Brief.
Starting with the first line and ending with the last, copy the entries word for word.

Raw data.
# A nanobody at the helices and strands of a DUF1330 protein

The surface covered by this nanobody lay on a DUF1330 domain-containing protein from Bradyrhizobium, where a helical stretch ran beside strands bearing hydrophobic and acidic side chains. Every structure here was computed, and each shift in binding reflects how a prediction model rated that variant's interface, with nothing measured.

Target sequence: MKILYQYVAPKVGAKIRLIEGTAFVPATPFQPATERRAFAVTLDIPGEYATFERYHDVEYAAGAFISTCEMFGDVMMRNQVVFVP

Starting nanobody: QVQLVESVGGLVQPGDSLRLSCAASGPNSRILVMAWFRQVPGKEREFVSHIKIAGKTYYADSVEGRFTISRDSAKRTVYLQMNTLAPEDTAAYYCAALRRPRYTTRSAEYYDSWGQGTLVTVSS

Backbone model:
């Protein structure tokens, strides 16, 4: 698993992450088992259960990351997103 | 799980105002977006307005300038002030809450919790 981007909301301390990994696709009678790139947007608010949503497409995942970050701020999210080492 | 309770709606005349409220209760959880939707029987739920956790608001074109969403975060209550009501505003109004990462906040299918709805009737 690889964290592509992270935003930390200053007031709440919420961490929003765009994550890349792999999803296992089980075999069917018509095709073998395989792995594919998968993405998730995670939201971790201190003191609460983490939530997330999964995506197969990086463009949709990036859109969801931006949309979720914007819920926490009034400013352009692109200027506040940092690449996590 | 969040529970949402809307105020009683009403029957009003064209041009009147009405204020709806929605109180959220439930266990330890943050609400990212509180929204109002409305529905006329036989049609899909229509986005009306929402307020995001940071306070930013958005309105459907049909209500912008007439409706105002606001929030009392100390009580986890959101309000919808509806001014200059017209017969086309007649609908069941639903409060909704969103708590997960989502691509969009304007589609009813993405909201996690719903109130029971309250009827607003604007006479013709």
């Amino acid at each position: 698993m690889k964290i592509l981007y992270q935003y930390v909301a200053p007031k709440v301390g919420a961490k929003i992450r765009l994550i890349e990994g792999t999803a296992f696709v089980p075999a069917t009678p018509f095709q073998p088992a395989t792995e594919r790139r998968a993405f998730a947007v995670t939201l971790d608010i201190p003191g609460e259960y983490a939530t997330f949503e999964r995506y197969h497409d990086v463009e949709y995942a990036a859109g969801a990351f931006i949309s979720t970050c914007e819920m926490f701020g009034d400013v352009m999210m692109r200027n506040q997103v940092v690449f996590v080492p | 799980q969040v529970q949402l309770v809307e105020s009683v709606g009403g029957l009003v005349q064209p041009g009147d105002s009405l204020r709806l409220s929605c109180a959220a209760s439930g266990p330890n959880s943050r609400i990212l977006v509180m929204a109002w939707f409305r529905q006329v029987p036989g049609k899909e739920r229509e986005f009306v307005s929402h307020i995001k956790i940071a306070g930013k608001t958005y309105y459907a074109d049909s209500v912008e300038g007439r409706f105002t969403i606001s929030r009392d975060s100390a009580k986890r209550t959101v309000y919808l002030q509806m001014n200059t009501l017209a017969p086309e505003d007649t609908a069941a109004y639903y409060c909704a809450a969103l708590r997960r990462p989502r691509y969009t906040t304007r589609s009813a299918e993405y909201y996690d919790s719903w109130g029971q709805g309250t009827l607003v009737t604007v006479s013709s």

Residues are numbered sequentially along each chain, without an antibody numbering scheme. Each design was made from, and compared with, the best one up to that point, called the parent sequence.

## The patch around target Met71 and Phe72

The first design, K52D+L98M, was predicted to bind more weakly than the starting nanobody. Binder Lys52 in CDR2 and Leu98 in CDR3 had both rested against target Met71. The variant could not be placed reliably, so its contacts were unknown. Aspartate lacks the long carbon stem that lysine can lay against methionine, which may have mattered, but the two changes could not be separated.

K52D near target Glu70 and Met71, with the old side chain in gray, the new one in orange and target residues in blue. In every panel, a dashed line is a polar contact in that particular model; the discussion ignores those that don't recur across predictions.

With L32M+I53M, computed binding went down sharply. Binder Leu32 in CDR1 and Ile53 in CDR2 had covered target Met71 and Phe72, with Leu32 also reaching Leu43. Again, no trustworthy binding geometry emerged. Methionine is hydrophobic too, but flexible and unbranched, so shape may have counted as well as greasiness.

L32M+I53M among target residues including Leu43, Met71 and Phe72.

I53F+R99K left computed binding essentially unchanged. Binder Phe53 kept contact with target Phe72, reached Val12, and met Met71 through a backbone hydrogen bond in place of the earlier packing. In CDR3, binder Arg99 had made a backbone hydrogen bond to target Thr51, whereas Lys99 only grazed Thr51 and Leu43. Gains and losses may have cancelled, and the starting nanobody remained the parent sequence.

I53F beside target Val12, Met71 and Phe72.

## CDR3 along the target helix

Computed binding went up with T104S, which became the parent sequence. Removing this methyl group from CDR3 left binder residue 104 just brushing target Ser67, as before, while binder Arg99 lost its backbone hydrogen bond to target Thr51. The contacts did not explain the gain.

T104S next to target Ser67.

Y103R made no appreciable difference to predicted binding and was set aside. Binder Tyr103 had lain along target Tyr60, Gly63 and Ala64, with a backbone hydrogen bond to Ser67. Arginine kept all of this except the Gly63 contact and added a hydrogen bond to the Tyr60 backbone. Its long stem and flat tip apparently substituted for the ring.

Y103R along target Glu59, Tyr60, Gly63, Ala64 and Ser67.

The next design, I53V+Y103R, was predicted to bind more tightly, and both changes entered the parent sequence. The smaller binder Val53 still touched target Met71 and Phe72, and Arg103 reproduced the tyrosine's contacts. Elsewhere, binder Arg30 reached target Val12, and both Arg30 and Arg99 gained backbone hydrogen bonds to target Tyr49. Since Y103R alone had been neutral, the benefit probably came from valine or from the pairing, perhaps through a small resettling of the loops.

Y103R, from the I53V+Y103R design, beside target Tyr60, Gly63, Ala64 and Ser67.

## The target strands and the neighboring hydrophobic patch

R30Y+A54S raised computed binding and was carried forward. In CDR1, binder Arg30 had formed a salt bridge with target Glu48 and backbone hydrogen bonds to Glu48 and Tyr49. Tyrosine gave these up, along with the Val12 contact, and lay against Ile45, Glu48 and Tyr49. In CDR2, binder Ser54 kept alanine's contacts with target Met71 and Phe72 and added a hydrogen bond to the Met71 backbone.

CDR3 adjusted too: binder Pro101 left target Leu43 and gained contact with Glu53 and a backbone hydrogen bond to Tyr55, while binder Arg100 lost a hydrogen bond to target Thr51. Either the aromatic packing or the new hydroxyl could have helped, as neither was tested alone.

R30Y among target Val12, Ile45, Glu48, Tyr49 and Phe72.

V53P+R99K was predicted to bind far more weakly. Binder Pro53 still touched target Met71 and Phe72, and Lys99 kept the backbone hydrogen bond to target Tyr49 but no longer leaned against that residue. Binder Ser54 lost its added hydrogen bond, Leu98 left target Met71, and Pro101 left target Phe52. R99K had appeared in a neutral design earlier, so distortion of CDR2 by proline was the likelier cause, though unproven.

Answer section.
# A nanobody at the helices and strands of a DUF1330 protein

The surface covered by this nanobody lay on a DUF1330 domain-containing protein from Bradyrhizobium, where a helical stretch ran beside strands bearing hydrophobic and acidic side chains. Every structure here was computed, and each shift in binding reflects how a prediction model rated that variant's interface, with nothing measured.

Target sequence: MKILYQYVAPKVGAKIRLIEGTAFVPATPFQPATERRAFAVTLDIPGEYATFERYHDVEYAAGAFISTCEMFGDVMMRNQVVFVP

Starting nanobody: QVQLVESVGGLVQPGDSLRLSCAASGPNSRILVMAWFRQVPGKEREFVSHIKIAGKTYYADSVEGRFTISRDSAKRTVYLQMNTLAPEDTAAYYCAALRRPRYTTRSAEYYDSWGQGTLVTVSS

Backbone model:
């Protein structure tokens, strides 16, 4: 698993992450088992259960990351997103 | 799980105002977006307005300038002030809450919790 981007909301301390990994696709009678790139947007608010949503497409995942970050701020999210080492 | 309770709606005349409220209760959880939707029987739920956790608001074109969403975060209550009501505003109004990462906040299918709805009737 690889964290592509992270935003930390200053007031709440919420961490929003765009994550890349792999999803296992089980075999069917018509095709073998395989792995594919998968993405998730995670939201971790201190003191609460983490939530997330999964995506197969990086463009949709990036859109969801931006949309979720914007819920926490009034400013352009692109200027506040940092690449996590 | 969040529970949402809307105020009683009403029957009003064209041009009147009405204020709806929605109180959220439930266990330890943050609400990212509180929204109002409305529905006329036989049609899909229509986005009306929402307020995001940071306070930013958005309105459907049909209500912008007439409706105002606001929030009392100390009580986890959101309000919808509806001014200059017209017969086309007649609908069941639903409060909704969103708590997960989502691509969009304007589609009813993405909201996690719903109130029971309250009827607003604007006479013709």
């Amino acid at each position: 698993m690889k964290i592509l981007y992270q935003y930390v909301a200053p007031k709440v301390g919420a961490k929003i992450r765009l994550i890349e990994g792999t999803a296992f696709v089980p075999a069917t009678p018509f095709q073998p088992a395989t792995e594919r790139r998968a993405f998730a947007v995670t939201l971790d608010i201190p003191g609460e259960y983490a939530t997330f949503e999964r995506y197969h497409d990086v463009e949709y995942a990036a859109g969801a990351f931006i949309s979720t970050c914007e819920m926490f701020g009034d400013v352009m999210m692109r200027n506040q997103v940092v690449f996590v080492p | 799980q969040v529970q949402l309770v809307e105020s009683v709606g009403g029957l009003v005349q064209p041009g009147d105002s009405l204020r709806l409220s929605c109180a959220a209760s439930g266990p330890n959880s943050r609400i990212l977006v509180m929204a109002w939707f409305r529905q006329v029987p036989g049609k899909e739920r229509e986005f009306v307005s929402h307020i995001k956790i940071a306070g930013k608001t958005y309105y459907a074109d049909s209500v912008e300038g007439r409706f105002t969403i606001s929030r009392d975060s100390a009580k986890r209550t959101v309000y919808l002030q509806m001014n200059t009501l017209a017969p086309e505003d007649t609908a069941a109004y639903y409060c909704a809450a969103l708590r997960r990462p989502r691509y969009t906040t304007r589609s009813a299918e993405y909201y996690d919790s719903w109130g029971q709805g309250t009827l607003v009737t604007v006479s013709s």

Residues are numbered sequentially along each chain, without an antibody numbering scheme. Each design was made from, and compared with, the best one up to that point, called the parent sequence.

## The patch around target Met71 and Phe72

The first design, K52D+L98M, was predicted to bind more weakly than the starting nanobody. Binder Lys52 in CDR2 and Leu98 in CDR3 had both rested against target Met71. The variant could not be placed reliably, so its contacts were unknown. Aspartate lacks the long carbon stem that lysine can lay against methionine, which may have mattered, but the two changes could not be separated.

K52D near target Glu70 and Met71, with the old side chain in gray, the new one in orange and target residues in blue. In every panel, a dashed line is a polar contact in that particular model; the discussion ignores those that don't recur across predictions.

With L32M+I53M, computed binding went down sharply. Binder Leu32 in CDR1 and Ile53 in CDR2 had covered target Met71 and Phe72, with Leu32 also reaching Leu43. Again, no trustworthy binding geometry emerged. Methionine is hydrophobic too, but flexible and unbranched, so shape may have counted as well as greasiness.

L32M+I53M among target residues including Leu43, Met71 and Phe72.

I53F+R99K left computed binding essentially unchanged. Binder Phe53 kept contact with target Phe72, reached Val12, and met Met71 through a backbone hydrogen bond in place of the earlier packing. In CDR3, binder Arg99 had made a backbone hydrogen bond to target Thr51, whereas Lys99 only grazed Thr51 and Leu43. Gains and losses may have cancelled, and the starting nanobody remained the parent sequence.

I53F beside target Val12, Met71 and Phe72.

## CDR3 along the target helix

Computed binding went up with T104S, which became the parent sequence. Removing this methyl group from CDR3 left binder residue 104 just brushing target Ser67, as before, while binder Arg99 lost its backbone hydrogen bond to target Thr51. The contacts did not explain the gain.

T104S next to target Ser67.

Y103R made no appreciable difference to predicted binding and was set aside. Binder Tyr103 had lain along target Tyr60, Gly63 and Ala64, with a backbone hydrogen bond to Ser67. Arginine kept all of this except the Gly63 contact and added a hydrogen bond to the Tyr60 backbone. Its long stem and flat tip apparently substituted for the ring.

Y103R along target Glu59, Tyr60, Gly63, Ala64 and Ser67.

The next design, I53V+Y103R, was predicted to bind more tightly, and both changes entered the parent sequence. The smaller binder Val53 still touched target Met71 and Phe72, and Arg103 reproduced the tyrosine's contacts. Elsewhere, binder Arg30 reached target Val12, and both Arg30 and Arg99 gained backbone hydrogen bonds to target Tyr49. Since Y103R alone had been neutral, the benefit probably came from valine or from the pairing, perhaps through a small resettling of the loops.

Y103R, from the I53V+Y103R design, beside target Tyr60, Gly63, Ala64 and Ser67.

## The target strands and the neighboring hydrophobic patch

R30Y+A54S raised computed binding and was carried forward. In CDR1, binder Arg30 had formed a salt bridge with target Glu48 and backbone hydrogen bonds to Glu48 and Tyr49. Tyrosine gave these up, along with the Val12 contact, and lay against Ile45, Glu48 and Tyr49. In CDR2, binder Ser54 kept alanine's contacts with target Met71 and Phe72 and added a hydrogen bond to the Met71 backbone.

CDR3 adjusted too: binder Pro101 left target Leu43 and gained contact with Glu53 and a backbone hydrogen bond to Tyr55, while binder Arg100 lost a hydrogen bond to target Thr51. Either the aromatic packing or the new hydroxyl could have helped, as neither was tested alone.

R30Y among target Val12, Ile45, Glu48, Tyr49 and Phe72.

V53P+R99K was predicted to bind far more weakly. Binder Pro53 still touched target Met71 and Phe72, and Lys99 kept the backbone hydrogen bond to target Tyr49 but no longer leaned against that residue. Binder Ser54 lost its added hydrogen bond, Leu98 left target Met71, and Pro101 left target Phe52. R99K had appeared in a neutral design earlier, so distortion of CDR2 by proline was the likelier cause, though unproven.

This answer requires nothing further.